Work to complete:
Nothing in the data may change. Copy all of it exactly.

** Opening Exercise materials block **

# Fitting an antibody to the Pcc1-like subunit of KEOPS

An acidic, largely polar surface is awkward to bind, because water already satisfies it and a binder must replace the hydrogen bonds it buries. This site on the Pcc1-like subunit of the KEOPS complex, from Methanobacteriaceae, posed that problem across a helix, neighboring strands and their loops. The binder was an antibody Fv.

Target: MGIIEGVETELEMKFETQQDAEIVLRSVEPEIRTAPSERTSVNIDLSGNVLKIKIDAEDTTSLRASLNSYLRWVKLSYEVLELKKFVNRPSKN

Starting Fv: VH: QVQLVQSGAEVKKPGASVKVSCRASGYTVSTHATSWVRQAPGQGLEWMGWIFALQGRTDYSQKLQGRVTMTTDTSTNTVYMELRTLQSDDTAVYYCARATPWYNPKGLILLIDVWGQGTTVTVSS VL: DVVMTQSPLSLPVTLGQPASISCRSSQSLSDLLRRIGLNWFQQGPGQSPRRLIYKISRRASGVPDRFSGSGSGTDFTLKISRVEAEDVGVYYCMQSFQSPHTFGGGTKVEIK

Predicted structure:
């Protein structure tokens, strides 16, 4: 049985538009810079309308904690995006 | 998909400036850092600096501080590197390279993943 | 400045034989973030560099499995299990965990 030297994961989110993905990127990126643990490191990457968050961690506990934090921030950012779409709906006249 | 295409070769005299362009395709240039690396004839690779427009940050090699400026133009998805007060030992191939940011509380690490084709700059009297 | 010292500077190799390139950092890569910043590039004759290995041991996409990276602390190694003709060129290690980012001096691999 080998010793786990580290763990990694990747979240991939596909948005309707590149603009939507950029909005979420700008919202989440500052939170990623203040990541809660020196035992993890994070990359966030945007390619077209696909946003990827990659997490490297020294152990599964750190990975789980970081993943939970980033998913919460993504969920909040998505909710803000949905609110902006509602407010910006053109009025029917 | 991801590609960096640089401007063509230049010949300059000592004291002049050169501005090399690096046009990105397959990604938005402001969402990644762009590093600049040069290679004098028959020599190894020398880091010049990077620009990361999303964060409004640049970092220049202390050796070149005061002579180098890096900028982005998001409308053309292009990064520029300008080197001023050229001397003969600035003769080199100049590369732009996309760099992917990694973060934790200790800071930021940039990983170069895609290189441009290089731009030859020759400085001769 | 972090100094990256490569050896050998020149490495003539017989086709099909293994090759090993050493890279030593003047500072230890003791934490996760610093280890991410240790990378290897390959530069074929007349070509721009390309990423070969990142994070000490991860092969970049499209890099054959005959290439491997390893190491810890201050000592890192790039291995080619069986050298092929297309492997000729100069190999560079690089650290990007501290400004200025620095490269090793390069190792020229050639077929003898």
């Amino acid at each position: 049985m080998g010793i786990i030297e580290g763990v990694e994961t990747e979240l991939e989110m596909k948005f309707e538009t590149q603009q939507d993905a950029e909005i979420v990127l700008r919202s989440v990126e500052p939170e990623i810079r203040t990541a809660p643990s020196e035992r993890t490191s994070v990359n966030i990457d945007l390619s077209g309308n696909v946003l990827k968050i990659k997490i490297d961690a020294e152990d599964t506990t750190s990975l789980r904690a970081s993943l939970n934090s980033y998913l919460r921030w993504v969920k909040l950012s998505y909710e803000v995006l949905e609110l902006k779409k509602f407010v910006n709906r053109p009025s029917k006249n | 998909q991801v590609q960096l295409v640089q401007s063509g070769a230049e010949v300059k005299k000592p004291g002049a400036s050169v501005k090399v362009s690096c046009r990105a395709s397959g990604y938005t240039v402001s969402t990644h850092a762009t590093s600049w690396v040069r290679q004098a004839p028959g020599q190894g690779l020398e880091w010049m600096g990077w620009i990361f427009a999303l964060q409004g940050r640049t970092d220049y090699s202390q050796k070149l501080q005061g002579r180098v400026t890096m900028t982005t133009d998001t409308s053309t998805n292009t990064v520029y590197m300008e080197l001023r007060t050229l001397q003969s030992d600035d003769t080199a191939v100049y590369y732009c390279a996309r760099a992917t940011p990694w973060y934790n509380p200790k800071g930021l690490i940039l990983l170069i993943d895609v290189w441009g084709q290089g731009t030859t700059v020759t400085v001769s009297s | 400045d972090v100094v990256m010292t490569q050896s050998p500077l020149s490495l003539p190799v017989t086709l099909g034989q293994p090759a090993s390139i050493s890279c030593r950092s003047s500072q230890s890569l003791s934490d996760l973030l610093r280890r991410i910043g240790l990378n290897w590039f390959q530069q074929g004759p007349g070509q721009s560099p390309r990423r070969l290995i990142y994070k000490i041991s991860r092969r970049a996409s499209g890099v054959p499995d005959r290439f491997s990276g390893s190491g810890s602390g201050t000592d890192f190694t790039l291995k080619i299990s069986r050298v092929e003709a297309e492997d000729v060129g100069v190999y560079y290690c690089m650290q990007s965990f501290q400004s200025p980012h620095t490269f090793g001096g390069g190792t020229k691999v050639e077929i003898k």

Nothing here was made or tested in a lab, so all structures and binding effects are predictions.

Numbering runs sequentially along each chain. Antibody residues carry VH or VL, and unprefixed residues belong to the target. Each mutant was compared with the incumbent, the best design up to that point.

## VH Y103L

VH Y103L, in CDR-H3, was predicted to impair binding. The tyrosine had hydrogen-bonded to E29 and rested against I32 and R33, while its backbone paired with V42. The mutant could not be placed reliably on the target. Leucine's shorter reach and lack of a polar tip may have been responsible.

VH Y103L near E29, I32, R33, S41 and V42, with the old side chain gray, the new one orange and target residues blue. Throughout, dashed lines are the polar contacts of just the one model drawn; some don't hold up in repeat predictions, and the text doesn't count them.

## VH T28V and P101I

** Closing Exercise materials block **

Response for this exercise:
# Fitting an antibody to the Pcc1-like subunit of KEOPS

An acidic, largely polar surface is awkward to bind, because water already satisfies it and a binder must replace the hydrogen bonds it buries. This site on the Pcc1-like subunit of the KEOPS complex, from Methanobacteriaceae, posed that problem across a helix, neighboring strands and their loops. The binder was an antibody Fv.

Target: MGIIEGVETELEMKFETQQDAEIVLRSVEPEIRTAPSERTSVNIDLSGNVLKIKIDAEDTTSLRASLNSYLRWVKLSYEVLELKKFVNRPSKN

Starting Fv: VH: QVQLVQSGAEVKKPGASVKVSCRASGYTVSTHATSWVRQAPGQGLEWMGWIFALQGRTDYSQKLQGRVTMTTDTSTNTVYMELRTLQSDDTAVYYCARATPWYNPKGLILLIDVWGQGTTVTVSS VL: DVVMTQSPLSLPVTLGQPASISCRSSQSLSDLLRRIGLNWFQQGPGQSPRRLIYKISRRASGVPDRFSGSGSGTDFTLKISRVEAEDVGVYYCMQSFQSPHTFGGGTKVEIK

Predicted structure:
């Protein structure tokens, strides 16, 4: 049985538009810079309308904690995006 | 998909400036850092600096501080590197390279993943 | 400045034989973030560099499995299990965990 030297994961989110993905990127990126643990490191990457968050961690506990934090921030950012779409709906006249 | 295409070769005299362009395709240039690396004839690779427009940050090699400026133009998805007060030992191939940011509380690490084709700059009297 | 010292500077190799390139950092890569910043590039004759290995041991996409990276602390190694003709060129290690980012001096691999 080998010793786990580290763990990694990747979240991939596909948005309707590149603009939507950029909005979420700008919202989440500052939170990623203040990541809660020196035992993890994070990359966030945007390619077209696909946003990827990659997490490297020294152990599964750190990975789980970081993943939970980033998913919460993504969920909040998505909710803000949905609110902006509602407010910006053109009025029917 | 991801590609960096640089401007063509230049010949300059000592004291002049050169501005090399690096046009990105397959990604938005402001969402990644762009590093600049040069290679004098028959020599190894020398880091010049990077620009990361999303964060409004640049970092220049202390050796070149005061002579180098890096900028982005998001409308053309292009990064520029300008080197001023050229001397003969600035003769080199100049590369732009996309760099992917990694973060934790200790800071930021940039990983170069895609290189441009290089731009030859020759400085001769 | 972090100094990256490569050896050998020149490495003539017989086709099909293994090759090993050493890279030593003047500072230890003791934490996760610093280890991410240790990378290897390959530069074929007349070509721009390309990423070969990142994070000490991860092969970049499209890099054959005959290439491997390893190491810890201050000592890192790039291995080619069986050298092929297309492997000729100069190999560079690089650290990007501290400004200025620095490269090793390069190792020229050639077929003898």
């Amino acid at each position: 049985m080998g010793i786990i030297e580290g763990v990694e994961t990747e979240l991939e989110m596909k948005f309707e538009t590149q603009q939507d993905a950029e909005i979420v990127l700008r919202s989440v990126e500052p939170e990623i810079r203040t990541a809660p643990s020196e035992r993890t490191s994070v990359n966030i990457d945007l390619s077209g309308n696909v946003l990827k968050i990659k997490i490297d961690a020294e152990d599964t506990t750190s990975l789980r904690a970081s993943l939970n934090s980033y998913l919460r921030w993504v969920k909040l950012s998505y909710e803000v995006l949905e609110l902006k779409k509602f407010v910006n709906r053109p009025s029917k006249n | 998909q991801v590609q960096l295409v640089q401007s063509g070769a230049e010949v300059k005299k000592p004291g002049a400036s050169v501005k090399v362009s690096c046009r990105a395709s397959g990604y938005t240039v402001s969402t990644h850092a762009t590093s600049w690396v040069r290679q004098a004839p028959g020599q190894g690779l020398e880091w010049m600096g990077w620009i990361f427009a999303l964060q409004g940050r640049t970092d220049y090699s202390q050796k070149l501080q005061g002579r180098v400026t890096m900028t982005t133009d998001t409308s053309t998805n292009t990064v520029y590197m300008e080197l001023r007060t050229l001397q003969s030992d600035d003769t080199a191939v100049y590369y732009c390279a996309r760099a992917t940011p990694w973060y934790n509380p200790k800071g930021l690490i940039l990983l170069i993943d895609v290189w441009g084709q290089g731009t030859t700059v020759t400085v001769s009297s | 400045d972090v100094v990256m010292t490569q050896s050998p500077l020149s490495l003539p190799v017989t086709l099909g034989q293994p090759a090993s390139i050493s890279c030593r950092s003047s500072q230890s890569l003791s934490d996760l973030l610093r280890r991410i910043g240790l990378n290897w590039f390959q530069q074929g004759p007349g070509q721009s560099p390309r990423r070969l290995i990142y994070k000490i041991s991860r092969r970049a996409s499209g890099v054959p499995d005959r290439f491997s990276g390893s190491g810890s602390g201050t000592d890192f190694t790039l291995k080619i299990s069986r050298v092929e003709a297309e492997d000729v060129g100069v190999y560079y290690c690089m650290q990007s965990f501290q400004s200025p980012h620095t490269f090793g001096g390069g190792t020229k691999v050639e077929i003898k």

Nothing here was made or tested in a lab, so all structures and binding effects are predictions.

Numbering runs sequentially along each chain. Antibody residues carry VH or VL, and unprefixed residues belong to the target. Each mutant was compared with the incumbent, the best design up to that point.

## VH Y103L

VH Y103L, in CDR-H3, was predicted to impair binding. The tyrosine had hydrogen-bonded to E29 and rested against I32 and R33, while its backbone paired with V42. The mutant could not be placed reliably on the target. Leucine's shorter reach and lack of a polar tip may have been responsible.

VH Y103L near E29, I32, R33, S41 and V42, with the old side chain gray, the new one orange and target residues blue. Throughout, dashed lines are the polar contacts of just the one model drawn; some don't hold up in repeat predictions, and the text doesn't count them.

## VH T28V and P101I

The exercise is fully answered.